> [Assigned task]
Pull every line with "domain" from the data.

> [Source records]
....................

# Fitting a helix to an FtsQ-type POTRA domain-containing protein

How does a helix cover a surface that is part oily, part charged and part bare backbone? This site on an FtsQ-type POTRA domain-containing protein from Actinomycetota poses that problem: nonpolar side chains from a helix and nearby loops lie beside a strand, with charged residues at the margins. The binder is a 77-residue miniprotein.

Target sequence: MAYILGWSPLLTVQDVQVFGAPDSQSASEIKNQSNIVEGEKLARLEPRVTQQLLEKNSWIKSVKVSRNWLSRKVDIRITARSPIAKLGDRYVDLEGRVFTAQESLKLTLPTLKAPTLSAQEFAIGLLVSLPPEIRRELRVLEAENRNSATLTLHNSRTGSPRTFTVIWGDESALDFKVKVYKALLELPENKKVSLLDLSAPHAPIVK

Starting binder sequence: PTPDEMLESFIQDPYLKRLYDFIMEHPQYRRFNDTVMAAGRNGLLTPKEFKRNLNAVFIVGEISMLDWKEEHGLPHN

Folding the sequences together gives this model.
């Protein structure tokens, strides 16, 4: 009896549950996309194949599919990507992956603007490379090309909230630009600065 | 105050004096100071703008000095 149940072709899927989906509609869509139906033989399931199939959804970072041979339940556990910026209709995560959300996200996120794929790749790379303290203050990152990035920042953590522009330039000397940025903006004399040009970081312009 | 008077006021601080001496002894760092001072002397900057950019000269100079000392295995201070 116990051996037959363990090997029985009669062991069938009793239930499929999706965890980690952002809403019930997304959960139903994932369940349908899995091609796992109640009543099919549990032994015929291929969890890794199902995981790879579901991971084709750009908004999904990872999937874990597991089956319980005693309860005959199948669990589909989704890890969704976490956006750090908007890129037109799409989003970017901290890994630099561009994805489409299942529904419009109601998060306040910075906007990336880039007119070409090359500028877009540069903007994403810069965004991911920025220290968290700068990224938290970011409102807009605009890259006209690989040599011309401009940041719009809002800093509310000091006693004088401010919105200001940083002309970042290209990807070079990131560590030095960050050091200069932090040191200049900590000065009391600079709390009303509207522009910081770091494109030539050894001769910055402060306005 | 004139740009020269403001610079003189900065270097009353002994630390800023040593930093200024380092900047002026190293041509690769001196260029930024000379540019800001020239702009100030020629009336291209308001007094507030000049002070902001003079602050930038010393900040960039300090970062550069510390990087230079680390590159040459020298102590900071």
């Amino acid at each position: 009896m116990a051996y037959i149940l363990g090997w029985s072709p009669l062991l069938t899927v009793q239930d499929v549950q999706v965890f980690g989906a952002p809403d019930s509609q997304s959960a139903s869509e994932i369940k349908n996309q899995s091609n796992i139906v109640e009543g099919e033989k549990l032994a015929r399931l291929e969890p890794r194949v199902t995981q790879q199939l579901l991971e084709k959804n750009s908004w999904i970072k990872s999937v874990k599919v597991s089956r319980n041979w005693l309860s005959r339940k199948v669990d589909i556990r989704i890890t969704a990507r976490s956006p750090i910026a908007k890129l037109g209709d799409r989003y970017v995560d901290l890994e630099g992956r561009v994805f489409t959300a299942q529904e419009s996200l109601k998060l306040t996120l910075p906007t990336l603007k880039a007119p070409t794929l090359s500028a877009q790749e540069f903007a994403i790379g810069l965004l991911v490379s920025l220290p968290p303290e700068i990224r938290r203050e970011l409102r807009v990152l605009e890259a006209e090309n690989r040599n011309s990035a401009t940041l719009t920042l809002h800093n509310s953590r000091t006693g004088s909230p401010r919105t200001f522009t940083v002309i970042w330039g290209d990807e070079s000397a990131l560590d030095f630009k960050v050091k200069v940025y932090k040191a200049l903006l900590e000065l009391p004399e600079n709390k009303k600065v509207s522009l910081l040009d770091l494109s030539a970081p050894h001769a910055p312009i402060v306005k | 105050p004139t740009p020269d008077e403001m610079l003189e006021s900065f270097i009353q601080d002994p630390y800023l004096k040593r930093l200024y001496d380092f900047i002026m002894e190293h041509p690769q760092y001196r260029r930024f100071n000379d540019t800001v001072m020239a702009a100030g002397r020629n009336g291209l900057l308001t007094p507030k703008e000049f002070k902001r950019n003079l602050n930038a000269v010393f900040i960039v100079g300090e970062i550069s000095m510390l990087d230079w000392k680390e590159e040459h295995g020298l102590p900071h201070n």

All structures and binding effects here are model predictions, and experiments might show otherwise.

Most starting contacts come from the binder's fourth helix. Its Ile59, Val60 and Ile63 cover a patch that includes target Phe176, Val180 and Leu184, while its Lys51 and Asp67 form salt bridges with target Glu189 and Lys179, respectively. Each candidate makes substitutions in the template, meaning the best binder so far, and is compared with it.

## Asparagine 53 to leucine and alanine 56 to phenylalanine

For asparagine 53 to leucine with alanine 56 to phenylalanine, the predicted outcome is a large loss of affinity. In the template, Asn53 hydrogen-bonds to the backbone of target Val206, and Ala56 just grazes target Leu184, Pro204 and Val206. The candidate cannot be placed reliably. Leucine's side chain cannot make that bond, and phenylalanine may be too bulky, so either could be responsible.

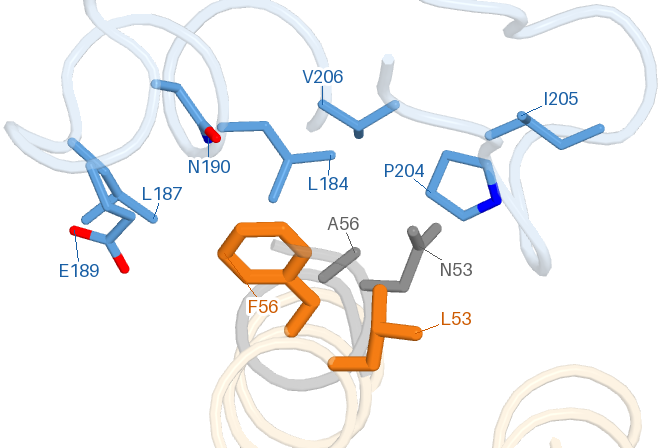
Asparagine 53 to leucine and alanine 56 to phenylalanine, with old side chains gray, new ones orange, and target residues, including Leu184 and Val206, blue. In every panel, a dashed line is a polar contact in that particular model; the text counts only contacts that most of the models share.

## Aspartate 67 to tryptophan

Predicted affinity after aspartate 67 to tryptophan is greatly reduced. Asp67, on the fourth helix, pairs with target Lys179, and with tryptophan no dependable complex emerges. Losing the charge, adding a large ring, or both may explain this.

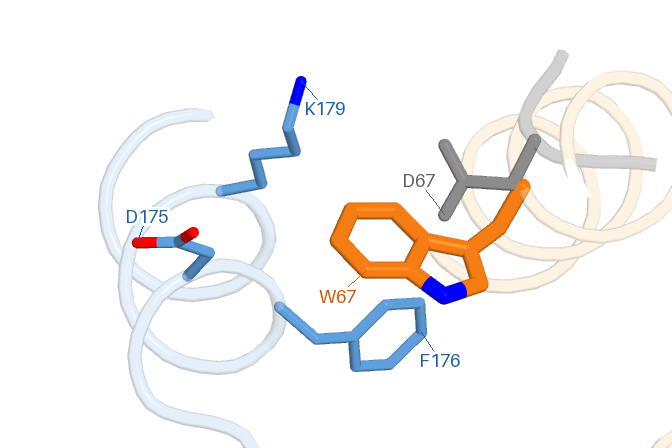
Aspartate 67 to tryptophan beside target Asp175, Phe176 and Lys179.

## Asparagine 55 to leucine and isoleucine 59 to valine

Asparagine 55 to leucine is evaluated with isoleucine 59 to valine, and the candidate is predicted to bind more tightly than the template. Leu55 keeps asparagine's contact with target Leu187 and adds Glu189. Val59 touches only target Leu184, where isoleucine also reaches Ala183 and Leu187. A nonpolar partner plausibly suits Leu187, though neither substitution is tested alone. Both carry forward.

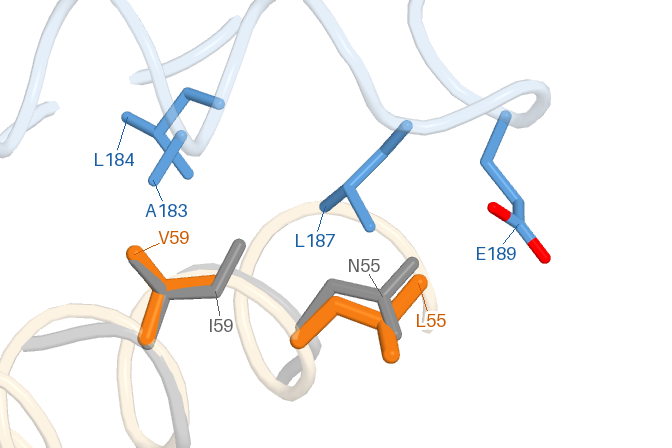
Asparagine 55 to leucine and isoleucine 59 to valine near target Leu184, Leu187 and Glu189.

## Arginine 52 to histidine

....................

> [Written solution]
# Fitting a helix to an FtsQ-type POTRA domain-containing protein
How does a helix cover a surface that is part oily, part charged and part bare backbone? This site on an FtsQ-type POTRA domain-containing protein from Actinomycetota poses that problem: nonpolar side chains from a helix and nearby loops lie beside a strand, with charged residues at the margins. The binder is a 77-residue miniprotein.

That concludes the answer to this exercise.